To be confident, start with appreciating yourself, focus on your positive points, try and achieve those things that you can, give importance to family and social network, and take care of yourself. Take charge of your life and be the way you would like to see yourself. Good Luck!

Q I am an 18 year old girl and will be joining college soon. Since my admission I keep having fights with my parents over what I wish to do in college. I am not too sure about the social interest in college life and course that I have chosen. Now I am getting very scared about how I will handle college life, especially interaction with boys as I was in all girls’ school throughout. What if I don’t do well in my studies, or I don’t get along with anyone. I feel seriously apprehensive. Nothing seems to be working in my mind. Please help.

Answer-Starting college is a huge step in life and everyone wants it to be perfect. So it is completely normal to have worries and apprehensions about it. And in such a situation, when you are feeling miserable, it usually helps to talk to someone about how you feel. The other person doesn’t need to give you advice; in fact, it is often better if they don’t. They may not have all the facts and you may not want to share all the facts either, but their opinions will be helpful and they can help you see the perspective more clearly. You can have a talk with whoever you are more comfortable with, about what’s bothering you. Share your worries about upcoming college life with your parents.
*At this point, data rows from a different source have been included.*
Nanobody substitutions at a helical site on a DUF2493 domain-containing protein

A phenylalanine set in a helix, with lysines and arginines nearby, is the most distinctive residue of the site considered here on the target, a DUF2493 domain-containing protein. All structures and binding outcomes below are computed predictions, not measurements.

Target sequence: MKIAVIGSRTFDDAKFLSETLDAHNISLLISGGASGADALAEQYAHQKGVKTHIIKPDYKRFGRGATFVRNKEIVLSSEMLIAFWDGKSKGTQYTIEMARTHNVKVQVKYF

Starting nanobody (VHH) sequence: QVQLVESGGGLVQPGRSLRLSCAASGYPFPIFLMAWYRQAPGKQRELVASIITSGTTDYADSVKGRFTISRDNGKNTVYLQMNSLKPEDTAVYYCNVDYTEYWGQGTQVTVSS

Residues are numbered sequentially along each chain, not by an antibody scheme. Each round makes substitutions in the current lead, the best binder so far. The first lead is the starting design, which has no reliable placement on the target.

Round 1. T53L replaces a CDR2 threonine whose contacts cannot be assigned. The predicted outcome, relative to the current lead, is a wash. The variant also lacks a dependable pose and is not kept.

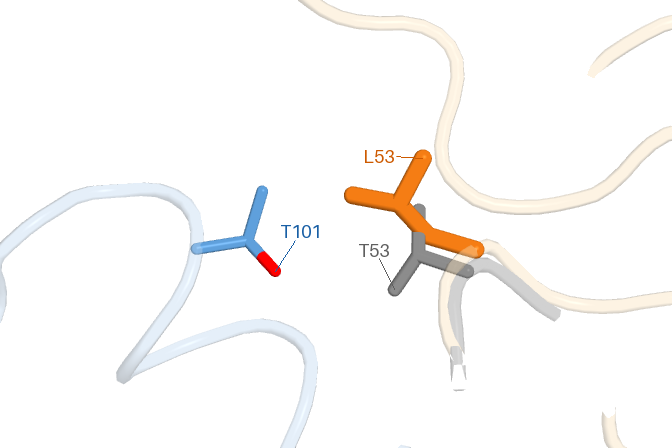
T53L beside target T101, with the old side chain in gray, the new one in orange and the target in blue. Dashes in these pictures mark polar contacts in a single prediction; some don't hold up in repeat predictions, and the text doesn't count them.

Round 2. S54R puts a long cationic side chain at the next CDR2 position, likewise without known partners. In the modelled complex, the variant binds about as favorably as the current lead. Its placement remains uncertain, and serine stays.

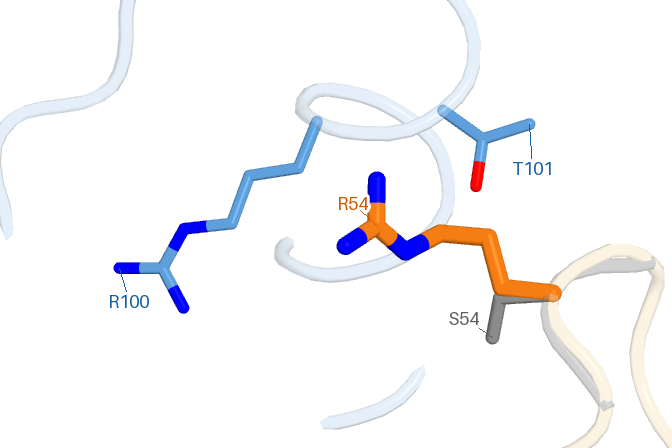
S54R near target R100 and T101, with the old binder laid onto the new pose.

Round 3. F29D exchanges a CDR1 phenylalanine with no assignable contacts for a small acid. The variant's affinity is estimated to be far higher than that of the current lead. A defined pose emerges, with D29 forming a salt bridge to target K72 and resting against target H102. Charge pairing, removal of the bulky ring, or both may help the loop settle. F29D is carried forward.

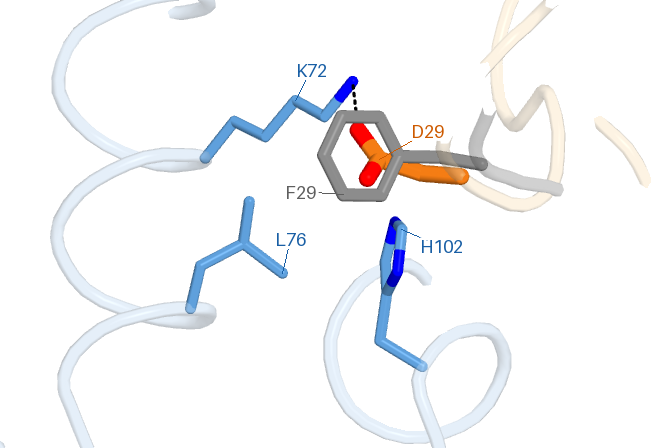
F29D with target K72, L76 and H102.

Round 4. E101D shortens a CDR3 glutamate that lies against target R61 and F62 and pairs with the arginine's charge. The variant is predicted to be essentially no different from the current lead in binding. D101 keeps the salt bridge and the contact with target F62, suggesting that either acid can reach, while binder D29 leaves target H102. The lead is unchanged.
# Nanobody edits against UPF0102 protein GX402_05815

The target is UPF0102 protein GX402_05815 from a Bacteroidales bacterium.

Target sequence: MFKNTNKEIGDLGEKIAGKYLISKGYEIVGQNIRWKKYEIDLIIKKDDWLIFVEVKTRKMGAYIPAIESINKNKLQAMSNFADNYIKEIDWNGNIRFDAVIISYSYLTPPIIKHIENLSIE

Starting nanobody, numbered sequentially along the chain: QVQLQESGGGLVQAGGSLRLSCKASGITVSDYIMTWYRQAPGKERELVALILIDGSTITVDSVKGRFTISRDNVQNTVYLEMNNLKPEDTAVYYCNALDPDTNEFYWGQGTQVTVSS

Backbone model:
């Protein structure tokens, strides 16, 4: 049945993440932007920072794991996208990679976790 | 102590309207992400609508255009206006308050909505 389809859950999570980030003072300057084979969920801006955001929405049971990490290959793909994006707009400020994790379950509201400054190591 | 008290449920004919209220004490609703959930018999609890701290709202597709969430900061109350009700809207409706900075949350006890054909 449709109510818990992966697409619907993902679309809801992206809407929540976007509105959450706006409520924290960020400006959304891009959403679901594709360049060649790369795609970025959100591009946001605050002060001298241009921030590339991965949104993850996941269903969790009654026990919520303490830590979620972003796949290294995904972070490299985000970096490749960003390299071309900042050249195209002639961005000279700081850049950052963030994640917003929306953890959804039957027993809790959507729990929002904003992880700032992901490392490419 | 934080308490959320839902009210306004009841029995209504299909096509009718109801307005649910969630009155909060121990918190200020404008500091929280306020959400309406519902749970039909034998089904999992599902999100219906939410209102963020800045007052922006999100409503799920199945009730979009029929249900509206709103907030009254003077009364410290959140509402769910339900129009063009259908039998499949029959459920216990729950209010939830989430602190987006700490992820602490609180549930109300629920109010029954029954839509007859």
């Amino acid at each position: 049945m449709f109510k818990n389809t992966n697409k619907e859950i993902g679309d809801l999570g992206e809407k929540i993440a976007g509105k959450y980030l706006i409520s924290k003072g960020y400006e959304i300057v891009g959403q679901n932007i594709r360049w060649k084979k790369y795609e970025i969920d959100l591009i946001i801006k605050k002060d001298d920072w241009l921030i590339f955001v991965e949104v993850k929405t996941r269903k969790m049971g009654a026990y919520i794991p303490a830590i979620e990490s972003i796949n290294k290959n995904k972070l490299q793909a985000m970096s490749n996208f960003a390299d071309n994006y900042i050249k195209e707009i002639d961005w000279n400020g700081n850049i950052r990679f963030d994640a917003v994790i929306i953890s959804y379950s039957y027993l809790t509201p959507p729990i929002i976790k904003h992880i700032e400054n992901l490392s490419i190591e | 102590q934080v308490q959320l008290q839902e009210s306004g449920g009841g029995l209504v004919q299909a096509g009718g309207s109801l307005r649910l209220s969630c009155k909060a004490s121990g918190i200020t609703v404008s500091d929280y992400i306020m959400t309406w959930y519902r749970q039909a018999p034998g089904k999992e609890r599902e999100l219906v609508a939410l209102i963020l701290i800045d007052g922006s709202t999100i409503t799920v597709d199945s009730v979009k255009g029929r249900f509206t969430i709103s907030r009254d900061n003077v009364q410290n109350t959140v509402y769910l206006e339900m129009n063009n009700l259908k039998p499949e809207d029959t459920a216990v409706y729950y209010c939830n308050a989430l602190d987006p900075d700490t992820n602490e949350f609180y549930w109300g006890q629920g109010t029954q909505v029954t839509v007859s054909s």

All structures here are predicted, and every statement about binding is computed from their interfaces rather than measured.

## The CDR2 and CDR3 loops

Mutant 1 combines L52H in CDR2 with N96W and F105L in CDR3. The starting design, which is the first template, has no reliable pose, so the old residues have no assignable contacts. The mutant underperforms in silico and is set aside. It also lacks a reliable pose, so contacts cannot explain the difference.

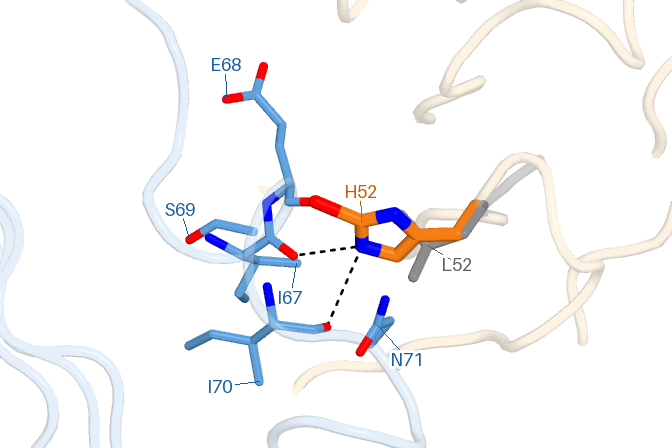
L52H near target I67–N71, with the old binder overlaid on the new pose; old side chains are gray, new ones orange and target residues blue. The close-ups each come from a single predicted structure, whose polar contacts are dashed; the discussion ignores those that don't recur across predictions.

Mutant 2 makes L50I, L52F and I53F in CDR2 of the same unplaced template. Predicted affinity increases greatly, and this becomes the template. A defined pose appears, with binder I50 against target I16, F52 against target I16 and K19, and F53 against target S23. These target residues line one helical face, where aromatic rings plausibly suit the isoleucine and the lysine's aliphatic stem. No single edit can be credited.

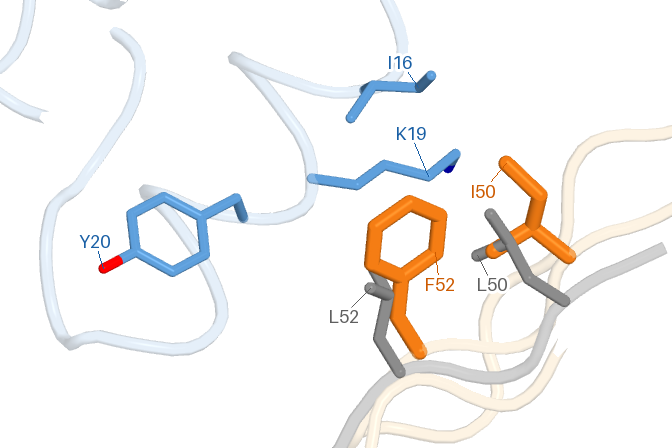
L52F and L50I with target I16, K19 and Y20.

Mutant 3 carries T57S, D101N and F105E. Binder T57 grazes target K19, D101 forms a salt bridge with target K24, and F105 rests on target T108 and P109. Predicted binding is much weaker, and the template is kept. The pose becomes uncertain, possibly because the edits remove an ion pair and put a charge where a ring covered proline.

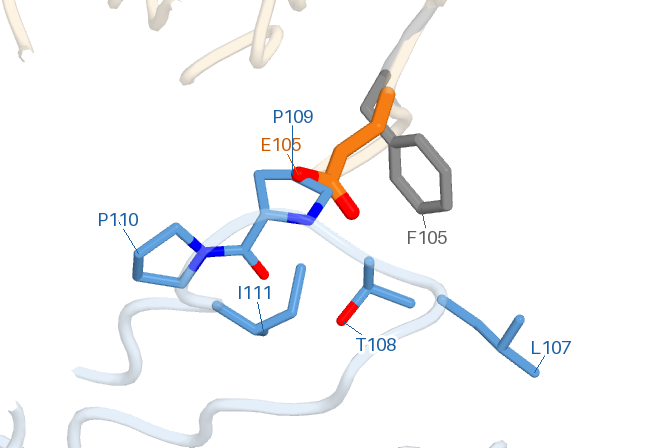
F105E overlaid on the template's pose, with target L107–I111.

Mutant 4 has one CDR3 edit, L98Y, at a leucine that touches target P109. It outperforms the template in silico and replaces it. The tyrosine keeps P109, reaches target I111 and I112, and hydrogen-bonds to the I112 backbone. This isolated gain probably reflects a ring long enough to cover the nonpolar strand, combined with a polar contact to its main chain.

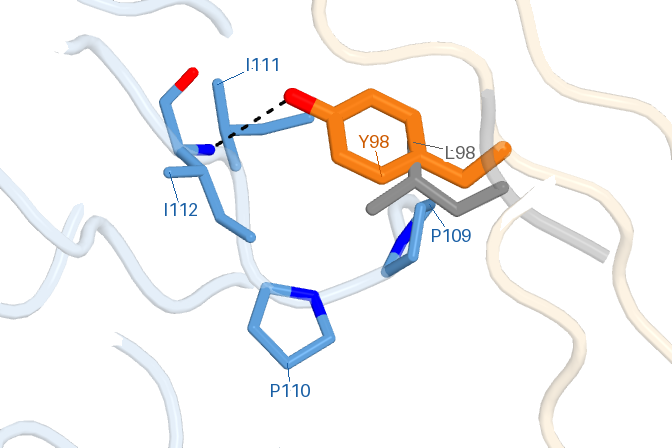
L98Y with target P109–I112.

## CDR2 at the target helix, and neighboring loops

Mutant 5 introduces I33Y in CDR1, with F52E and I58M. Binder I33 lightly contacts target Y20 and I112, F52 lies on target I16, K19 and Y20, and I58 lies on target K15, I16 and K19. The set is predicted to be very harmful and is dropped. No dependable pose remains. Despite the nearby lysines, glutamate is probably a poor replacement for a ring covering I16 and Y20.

As you and your parents have different opinions about how college life should be, talking to them may seem difficult and initially they may disagree or even get angry, but when they see that you are unhappy and worried, they will be on your side and will want to help you.

Coming to your apprehension about interacting with boys, isn’t it natural. Well, you can start with interacting in groups  and treat them like any other friends, than just boys or men. Eventually, you will be comfortable about individual interactions with boys and you will feel at ease around them. So just relax and look forward to, which can be the best phase of your life.